──────── Exercise materials

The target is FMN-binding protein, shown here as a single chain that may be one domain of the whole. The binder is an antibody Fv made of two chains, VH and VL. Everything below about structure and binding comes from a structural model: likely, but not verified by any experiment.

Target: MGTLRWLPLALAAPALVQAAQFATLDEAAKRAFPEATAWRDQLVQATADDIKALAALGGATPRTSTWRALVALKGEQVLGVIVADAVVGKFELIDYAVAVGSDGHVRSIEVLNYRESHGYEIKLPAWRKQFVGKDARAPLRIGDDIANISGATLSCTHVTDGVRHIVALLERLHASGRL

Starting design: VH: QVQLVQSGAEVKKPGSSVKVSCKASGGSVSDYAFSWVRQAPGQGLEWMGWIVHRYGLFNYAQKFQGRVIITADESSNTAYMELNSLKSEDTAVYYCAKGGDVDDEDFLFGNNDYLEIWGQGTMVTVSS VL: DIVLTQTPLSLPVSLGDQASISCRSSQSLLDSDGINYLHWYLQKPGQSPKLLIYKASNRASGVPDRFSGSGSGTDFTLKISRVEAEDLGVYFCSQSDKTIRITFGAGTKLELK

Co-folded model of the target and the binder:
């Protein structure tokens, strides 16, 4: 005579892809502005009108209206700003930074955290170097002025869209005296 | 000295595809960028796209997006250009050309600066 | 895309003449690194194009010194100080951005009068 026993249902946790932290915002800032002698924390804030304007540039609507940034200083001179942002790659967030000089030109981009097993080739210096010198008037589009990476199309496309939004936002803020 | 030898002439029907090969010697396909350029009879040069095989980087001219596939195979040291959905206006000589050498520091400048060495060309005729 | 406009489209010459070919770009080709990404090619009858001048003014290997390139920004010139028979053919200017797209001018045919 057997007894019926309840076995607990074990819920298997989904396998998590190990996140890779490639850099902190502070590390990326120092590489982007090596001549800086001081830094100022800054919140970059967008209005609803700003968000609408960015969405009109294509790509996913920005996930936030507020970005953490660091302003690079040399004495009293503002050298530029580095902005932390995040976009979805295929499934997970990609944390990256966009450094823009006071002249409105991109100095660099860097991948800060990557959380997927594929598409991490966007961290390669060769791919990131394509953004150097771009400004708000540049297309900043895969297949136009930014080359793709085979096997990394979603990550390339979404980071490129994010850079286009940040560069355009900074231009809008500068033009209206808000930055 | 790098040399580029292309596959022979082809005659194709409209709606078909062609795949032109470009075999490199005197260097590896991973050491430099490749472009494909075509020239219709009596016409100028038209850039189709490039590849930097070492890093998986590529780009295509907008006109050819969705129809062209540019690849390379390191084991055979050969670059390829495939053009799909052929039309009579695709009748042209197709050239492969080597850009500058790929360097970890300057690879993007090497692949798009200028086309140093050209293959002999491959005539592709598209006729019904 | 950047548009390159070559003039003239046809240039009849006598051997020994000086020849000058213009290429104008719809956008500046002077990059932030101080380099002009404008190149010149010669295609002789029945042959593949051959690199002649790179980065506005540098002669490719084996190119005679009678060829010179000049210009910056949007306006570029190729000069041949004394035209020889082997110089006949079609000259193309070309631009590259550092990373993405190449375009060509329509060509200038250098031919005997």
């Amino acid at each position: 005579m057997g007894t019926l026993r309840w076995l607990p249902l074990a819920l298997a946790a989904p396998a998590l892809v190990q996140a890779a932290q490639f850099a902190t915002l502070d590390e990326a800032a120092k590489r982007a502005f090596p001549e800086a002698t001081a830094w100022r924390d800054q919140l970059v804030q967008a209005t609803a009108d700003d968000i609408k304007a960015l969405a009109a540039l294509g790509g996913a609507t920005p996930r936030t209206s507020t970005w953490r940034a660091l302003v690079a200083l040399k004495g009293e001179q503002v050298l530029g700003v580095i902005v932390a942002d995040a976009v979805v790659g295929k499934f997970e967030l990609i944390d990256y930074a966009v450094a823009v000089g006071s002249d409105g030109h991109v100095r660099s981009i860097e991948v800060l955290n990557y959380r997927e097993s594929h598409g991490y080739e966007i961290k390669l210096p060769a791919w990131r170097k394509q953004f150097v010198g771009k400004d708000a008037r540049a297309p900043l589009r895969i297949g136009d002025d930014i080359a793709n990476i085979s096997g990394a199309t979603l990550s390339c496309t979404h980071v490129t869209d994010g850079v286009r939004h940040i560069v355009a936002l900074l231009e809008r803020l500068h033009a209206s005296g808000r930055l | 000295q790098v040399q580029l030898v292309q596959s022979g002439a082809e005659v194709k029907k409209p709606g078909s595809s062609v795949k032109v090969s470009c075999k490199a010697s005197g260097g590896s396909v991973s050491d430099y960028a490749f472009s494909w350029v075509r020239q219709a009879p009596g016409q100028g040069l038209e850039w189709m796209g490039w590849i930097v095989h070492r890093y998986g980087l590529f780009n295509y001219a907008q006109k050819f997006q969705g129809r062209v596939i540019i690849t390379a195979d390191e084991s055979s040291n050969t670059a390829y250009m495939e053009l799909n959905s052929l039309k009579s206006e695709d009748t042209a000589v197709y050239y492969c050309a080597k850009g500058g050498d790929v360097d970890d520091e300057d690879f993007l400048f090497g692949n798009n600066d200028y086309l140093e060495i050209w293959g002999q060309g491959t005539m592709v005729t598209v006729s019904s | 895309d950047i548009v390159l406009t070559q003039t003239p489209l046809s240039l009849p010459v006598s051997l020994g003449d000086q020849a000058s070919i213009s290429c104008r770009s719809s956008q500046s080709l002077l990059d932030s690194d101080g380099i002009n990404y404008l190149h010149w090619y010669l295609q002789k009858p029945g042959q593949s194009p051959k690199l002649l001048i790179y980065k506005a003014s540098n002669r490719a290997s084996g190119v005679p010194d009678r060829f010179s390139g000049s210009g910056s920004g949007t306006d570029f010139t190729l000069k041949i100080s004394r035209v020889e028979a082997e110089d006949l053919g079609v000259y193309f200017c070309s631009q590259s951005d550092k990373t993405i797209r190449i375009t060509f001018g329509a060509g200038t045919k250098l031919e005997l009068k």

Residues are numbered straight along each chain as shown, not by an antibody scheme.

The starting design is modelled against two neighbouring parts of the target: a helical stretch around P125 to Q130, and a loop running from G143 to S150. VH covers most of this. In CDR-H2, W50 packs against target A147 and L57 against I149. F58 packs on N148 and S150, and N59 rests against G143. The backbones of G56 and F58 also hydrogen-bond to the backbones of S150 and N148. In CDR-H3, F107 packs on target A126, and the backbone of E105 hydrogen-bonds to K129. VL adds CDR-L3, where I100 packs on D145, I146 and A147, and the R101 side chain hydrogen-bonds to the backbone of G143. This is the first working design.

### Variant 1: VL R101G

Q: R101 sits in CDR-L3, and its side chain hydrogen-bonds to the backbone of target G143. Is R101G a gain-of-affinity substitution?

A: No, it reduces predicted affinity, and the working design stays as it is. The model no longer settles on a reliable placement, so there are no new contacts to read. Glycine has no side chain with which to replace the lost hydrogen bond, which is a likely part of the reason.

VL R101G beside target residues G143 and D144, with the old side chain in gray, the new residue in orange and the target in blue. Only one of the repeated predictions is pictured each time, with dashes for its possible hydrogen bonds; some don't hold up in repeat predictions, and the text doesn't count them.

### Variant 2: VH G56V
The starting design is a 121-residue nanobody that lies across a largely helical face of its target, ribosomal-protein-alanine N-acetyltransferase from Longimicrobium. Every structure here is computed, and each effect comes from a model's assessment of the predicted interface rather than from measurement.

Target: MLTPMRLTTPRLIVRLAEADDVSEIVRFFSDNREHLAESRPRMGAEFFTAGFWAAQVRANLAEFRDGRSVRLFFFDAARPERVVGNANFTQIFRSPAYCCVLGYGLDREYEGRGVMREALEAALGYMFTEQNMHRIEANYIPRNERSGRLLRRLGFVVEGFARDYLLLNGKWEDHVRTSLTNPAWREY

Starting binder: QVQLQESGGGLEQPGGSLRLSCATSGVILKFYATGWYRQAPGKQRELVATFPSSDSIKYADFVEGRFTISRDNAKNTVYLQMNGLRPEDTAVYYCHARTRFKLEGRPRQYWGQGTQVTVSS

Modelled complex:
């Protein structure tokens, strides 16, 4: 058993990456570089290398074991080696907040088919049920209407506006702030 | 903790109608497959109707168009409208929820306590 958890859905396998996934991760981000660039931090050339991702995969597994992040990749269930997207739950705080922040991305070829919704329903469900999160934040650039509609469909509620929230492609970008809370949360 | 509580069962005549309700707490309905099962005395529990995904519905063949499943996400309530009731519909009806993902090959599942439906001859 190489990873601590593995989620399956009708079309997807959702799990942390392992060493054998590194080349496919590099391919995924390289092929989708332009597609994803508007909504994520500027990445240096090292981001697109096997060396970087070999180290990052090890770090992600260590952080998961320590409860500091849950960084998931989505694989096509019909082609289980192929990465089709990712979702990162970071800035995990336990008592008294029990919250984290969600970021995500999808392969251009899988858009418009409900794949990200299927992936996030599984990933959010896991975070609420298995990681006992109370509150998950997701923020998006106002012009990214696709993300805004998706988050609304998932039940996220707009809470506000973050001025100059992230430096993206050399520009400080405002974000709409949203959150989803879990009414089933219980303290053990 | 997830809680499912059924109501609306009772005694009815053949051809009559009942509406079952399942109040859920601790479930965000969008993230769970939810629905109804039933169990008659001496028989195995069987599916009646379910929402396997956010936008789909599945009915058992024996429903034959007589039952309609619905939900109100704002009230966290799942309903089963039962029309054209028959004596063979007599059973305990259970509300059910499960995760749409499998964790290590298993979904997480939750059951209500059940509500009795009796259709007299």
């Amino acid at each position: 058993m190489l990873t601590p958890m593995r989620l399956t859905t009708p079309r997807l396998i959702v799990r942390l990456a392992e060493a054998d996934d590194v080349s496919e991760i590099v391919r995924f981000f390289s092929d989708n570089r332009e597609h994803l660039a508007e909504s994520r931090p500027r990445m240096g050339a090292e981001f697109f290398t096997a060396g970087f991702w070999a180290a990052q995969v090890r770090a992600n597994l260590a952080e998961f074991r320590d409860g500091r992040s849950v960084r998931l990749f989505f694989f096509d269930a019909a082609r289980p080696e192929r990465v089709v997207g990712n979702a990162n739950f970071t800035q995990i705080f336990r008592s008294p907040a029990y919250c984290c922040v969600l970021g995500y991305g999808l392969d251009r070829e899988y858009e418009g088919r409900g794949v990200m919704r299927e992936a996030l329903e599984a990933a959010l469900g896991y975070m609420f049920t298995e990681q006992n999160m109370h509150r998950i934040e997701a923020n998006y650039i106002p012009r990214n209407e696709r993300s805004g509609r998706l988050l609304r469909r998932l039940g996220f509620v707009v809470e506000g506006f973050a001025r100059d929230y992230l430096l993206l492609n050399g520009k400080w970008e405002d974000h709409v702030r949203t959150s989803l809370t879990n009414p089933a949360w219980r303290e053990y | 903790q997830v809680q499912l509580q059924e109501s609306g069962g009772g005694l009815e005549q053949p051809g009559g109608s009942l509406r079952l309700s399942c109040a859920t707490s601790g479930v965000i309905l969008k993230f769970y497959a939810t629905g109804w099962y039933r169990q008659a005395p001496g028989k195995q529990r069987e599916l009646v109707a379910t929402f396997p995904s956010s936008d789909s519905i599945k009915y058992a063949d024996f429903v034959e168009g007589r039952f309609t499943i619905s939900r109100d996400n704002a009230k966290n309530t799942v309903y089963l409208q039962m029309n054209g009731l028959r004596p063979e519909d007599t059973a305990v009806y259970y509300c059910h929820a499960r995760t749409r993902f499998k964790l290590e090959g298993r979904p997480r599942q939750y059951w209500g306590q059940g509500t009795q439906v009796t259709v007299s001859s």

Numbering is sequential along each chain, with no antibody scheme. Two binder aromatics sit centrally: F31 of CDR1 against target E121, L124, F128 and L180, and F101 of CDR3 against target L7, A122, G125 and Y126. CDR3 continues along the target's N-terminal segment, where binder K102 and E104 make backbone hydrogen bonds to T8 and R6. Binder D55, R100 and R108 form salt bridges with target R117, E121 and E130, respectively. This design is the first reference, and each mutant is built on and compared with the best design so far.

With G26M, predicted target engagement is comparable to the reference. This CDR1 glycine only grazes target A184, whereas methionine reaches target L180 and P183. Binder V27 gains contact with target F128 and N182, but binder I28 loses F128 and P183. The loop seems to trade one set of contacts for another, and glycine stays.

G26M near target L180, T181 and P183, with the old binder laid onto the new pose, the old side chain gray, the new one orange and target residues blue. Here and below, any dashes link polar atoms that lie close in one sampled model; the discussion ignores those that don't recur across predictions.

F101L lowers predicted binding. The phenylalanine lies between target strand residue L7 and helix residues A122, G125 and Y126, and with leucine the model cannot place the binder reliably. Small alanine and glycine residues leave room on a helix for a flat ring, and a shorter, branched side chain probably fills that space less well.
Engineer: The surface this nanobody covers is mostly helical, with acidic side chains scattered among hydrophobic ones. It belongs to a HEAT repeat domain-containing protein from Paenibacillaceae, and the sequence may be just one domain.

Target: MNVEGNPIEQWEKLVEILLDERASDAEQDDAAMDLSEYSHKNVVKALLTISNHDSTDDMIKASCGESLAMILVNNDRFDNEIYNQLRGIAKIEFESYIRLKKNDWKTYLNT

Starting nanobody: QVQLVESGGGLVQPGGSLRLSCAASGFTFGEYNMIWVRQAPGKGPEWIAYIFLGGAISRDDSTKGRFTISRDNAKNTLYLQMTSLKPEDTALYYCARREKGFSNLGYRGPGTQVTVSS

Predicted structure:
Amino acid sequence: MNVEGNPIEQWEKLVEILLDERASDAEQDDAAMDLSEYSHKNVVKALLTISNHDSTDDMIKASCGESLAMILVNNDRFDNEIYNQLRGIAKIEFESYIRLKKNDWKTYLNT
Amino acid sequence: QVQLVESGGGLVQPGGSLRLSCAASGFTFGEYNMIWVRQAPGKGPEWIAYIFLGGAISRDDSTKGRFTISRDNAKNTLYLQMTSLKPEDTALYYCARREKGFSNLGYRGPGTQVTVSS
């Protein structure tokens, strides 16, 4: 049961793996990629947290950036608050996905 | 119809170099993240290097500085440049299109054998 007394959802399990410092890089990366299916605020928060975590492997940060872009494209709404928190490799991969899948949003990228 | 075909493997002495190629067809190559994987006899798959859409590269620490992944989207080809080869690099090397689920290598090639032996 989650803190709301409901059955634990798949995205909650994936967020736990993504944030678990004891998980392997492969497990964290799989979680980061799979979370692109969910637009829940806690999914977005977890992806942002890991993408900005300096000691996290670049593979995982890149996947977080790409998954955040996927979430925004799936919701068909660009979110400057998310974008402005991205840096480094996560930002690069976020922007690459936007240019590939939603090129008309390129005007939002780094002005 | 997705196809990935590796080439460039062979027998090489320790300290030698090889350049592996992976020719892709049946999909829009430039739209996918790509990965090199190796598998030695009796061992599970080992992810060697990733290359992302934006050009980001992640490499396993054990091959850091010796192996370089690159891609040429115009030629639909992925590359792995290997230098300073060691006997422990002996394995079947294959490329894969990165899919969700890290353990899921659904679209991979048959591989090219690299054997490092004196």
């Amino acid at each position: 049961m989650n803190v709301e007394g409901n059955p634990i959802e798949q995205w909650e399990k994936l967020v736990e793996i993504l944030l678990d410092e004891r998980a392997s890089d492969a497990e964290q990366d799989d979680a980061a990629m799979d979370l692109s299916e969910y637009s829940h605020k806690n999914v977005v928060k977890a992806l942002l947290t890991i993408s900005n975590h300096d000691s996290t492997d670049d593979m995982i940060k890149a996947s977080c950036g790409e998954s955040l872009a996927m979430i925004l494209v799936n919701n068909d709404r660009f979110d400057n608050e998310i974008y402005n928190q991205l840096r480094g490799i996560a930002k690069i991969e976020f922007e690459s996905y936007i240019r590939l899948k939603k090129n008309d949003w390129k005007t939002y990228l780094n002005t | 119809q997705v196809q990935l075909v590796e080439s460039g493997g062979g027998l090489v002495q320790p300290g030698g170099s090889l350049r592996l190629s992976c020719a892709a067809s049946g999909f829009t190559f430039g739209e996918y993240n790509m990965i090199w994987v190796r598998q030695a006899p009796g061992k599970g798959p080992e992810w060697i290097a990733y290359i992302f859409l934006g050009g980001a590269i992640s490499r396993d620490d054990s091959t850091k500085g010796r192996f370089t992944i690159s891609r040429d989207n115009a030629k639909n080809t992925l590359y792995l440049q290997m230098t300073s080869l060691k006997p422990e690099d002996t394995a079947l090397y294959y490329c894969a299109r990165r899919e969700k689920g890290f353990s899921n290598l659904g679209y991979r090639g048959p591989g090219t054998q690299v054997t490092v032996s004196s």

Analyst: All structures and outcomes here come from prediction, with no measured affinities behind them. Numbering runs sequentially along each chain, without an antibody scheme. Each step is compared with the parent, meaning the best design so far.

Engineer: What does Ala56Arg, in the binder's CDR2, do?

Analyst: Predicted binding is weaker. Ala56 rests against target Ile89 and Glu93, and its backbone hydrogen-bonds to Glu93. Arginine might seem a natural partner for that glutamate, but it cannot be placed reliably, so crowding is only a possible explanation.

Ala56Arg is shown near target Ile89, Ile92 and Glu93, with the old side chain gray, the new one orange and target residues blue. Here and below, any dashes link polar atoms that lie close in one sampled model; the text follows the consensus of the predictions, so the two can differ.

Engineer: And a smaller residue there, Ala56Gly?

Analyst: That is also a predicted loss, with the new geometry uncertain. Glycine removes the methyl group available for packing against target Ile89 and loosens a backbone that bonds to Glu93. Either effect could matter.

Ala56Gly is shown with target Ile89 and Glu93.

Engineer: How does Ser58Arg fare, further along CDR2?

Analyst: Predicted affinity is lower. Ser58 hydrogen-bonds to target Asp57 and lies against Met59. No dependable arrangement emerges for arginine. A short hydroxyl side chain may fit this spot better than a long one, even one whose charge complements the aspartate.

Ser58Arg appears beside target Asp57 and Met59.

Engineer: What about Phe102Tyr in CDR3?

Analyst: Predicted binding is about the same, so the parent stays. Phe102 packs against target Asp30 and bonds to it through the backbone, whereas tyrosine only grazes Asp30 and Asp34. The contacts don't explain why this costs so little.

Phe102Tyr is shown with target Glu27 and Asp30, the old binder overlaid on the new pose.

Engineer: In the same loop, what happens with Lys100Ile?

────────────────

Work required: Taking the lines above, repeat exactly those from the line that contains "### Variant 1: VL R101G" through the line that contains "A: No, it reduces", and both of those lines as well. Include nothing else.

Result for this exercise:
### Variant 1: VL R101G

Q: R101 sits in CDR-L3, and its side chain hydrogen-bonds to the backbone of target G143. Is R101G a gain-of-affinity substitution?

A: No, it reduces predicted affinity, and the working design stays as it is. The model no longer settles on a reliable placement, so there are no new contacts to read. Glycine has no side chain with which to replace the lost hydrogen bond, which is a likely part of the reason.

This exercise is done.